Heat therapies can be a powerful tool on your road to recovery, but the trick to avoid overtaxing your body is to start low and go slow: Begin with as little as five minutes a day. If you can handle that, gradually work your way up to a longer duration.
Joint pain from any cause can play a role in keeping you awake at night. But sleep is one of the body’s most crucial requirements to repair itself.
To get the recommended seven to eight hours of sleep per night, allow for time to relax, unwind, and get comfortable before bed — which may mean tweaking your nighttime routine to factor in the amount of time it takes you to fall asleep. “I try to allot eight to nine hours for sleep every single night, so even if I have trouble falling asleep, I get at least the minimal amount that I need to function every day and reduce pain,” says Dr. Rawls.

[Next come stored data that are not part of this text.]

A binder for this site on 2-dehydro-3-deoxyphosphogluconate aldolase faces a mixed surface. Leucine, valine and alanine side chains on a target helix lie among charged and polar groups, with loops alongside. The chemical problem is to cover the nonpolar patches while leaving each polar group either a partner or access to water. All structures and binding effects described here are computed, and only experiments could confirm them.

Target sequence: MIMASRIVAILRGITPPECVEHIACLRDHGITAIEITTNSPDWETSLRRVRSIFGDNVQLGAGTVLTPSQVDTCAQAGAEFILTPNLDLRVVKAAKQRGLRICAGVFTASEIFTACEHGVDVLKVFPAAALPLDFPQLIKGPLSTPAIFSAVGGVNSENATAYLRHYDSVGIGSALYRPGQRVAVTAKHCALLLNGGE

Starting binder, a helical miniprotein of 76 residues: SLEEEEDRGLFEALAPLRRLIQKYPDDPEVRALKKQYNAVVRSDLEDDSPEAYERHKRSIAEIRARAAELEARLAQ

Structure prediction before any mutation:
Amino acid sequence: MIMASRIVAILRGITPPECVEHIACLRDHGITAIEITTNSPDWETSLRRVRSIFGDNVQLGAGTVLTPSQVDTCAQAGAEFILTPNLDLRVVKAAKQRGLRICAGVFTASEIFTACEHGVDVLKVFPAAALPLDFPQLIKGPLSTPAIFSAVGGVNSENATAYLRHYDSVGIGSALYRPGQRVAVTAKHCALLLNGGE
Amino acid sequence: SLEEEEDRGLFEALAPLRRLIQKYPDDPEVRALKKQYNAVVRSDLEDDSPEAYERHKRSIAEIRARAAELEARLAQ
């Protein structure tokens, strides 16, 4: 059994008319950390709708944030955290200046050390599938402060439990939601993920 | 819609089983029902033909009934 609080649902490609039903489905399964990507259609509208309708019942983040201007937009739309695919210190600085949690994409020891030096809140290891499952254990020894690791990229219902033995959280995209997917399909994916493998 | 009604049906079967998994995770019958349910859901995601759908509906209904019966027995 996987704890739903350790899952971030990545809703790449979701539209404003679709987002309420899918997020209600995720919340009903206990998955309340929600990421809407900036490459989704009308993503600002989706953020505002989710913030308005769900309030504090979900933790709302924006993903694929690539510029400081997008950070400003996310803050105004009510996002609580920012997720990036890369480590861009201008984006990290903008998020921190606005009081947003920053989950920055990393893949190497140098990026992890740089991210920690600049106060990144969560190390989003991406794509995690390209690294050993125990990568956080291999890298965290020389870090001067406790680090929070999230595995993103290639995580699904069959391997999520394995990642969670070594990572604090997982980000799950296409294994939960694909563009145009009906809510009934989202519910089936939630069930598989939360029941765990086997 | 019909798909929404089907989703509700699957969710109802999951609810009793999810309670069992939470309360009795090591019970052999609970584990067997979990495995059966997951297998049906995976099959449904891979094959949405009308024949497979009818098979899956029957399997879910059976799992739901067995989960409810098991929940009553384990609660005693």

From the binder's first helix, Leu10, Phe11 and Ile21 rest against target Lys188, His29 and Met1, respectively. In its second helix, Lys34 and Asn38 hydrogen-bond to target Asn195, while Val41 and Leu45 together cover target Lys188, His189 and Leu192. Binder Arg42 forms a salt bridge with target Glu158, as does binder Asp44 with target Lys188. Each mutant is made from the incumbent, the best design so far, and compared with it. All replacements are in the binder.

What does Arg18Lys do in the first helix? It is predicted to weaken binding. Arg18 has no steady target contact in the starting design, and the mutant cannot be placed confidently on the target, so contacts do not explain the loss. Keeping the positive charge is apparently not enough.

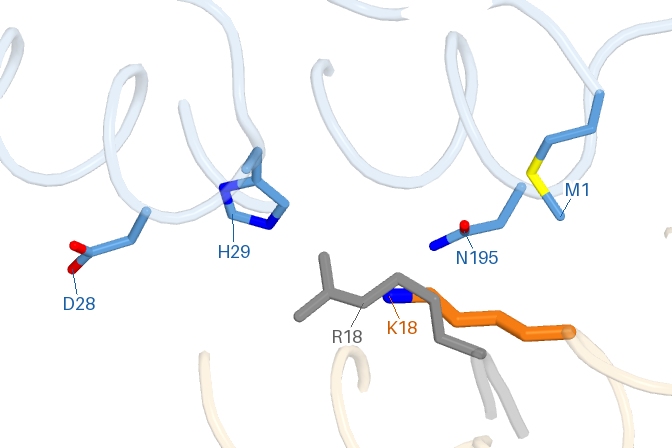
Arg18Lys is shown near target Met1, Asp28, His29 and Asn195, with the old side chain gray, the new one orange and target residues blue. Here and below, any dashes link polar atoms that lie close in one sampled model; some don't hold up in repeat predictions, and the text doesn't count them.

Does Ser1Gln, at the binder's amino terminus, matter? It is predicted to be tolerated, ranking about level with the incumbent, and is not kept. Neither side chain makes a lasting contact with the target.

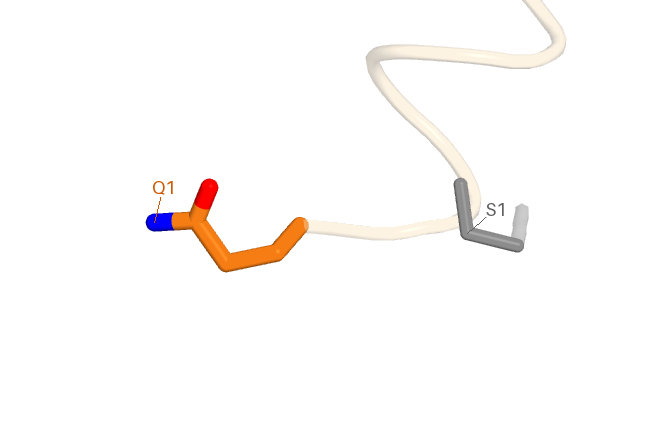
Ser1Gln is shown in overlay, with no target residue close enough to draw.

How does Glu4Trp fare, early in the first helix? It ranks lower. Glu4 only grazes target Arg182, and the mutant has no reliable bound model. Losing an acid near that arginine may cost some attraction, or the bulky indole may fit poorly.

Other ways to get the necessary shut-eye you crave? Some people might find that they sleep better when they schedule their heat therapies in the evening. Both the heat from the infrared rays and a warm bath may help to bring on the calm. Plus, gentle, restorative yoga before bed may lessen tension and quiet pain levels.
Living with LA can be challenging to endure. However, joint pain and inflammation don’t have to be insurmountable obstacles. By using a range of natural therapies, most people are able to alleviate discomfort, increase activity levels, and improve their quality of life.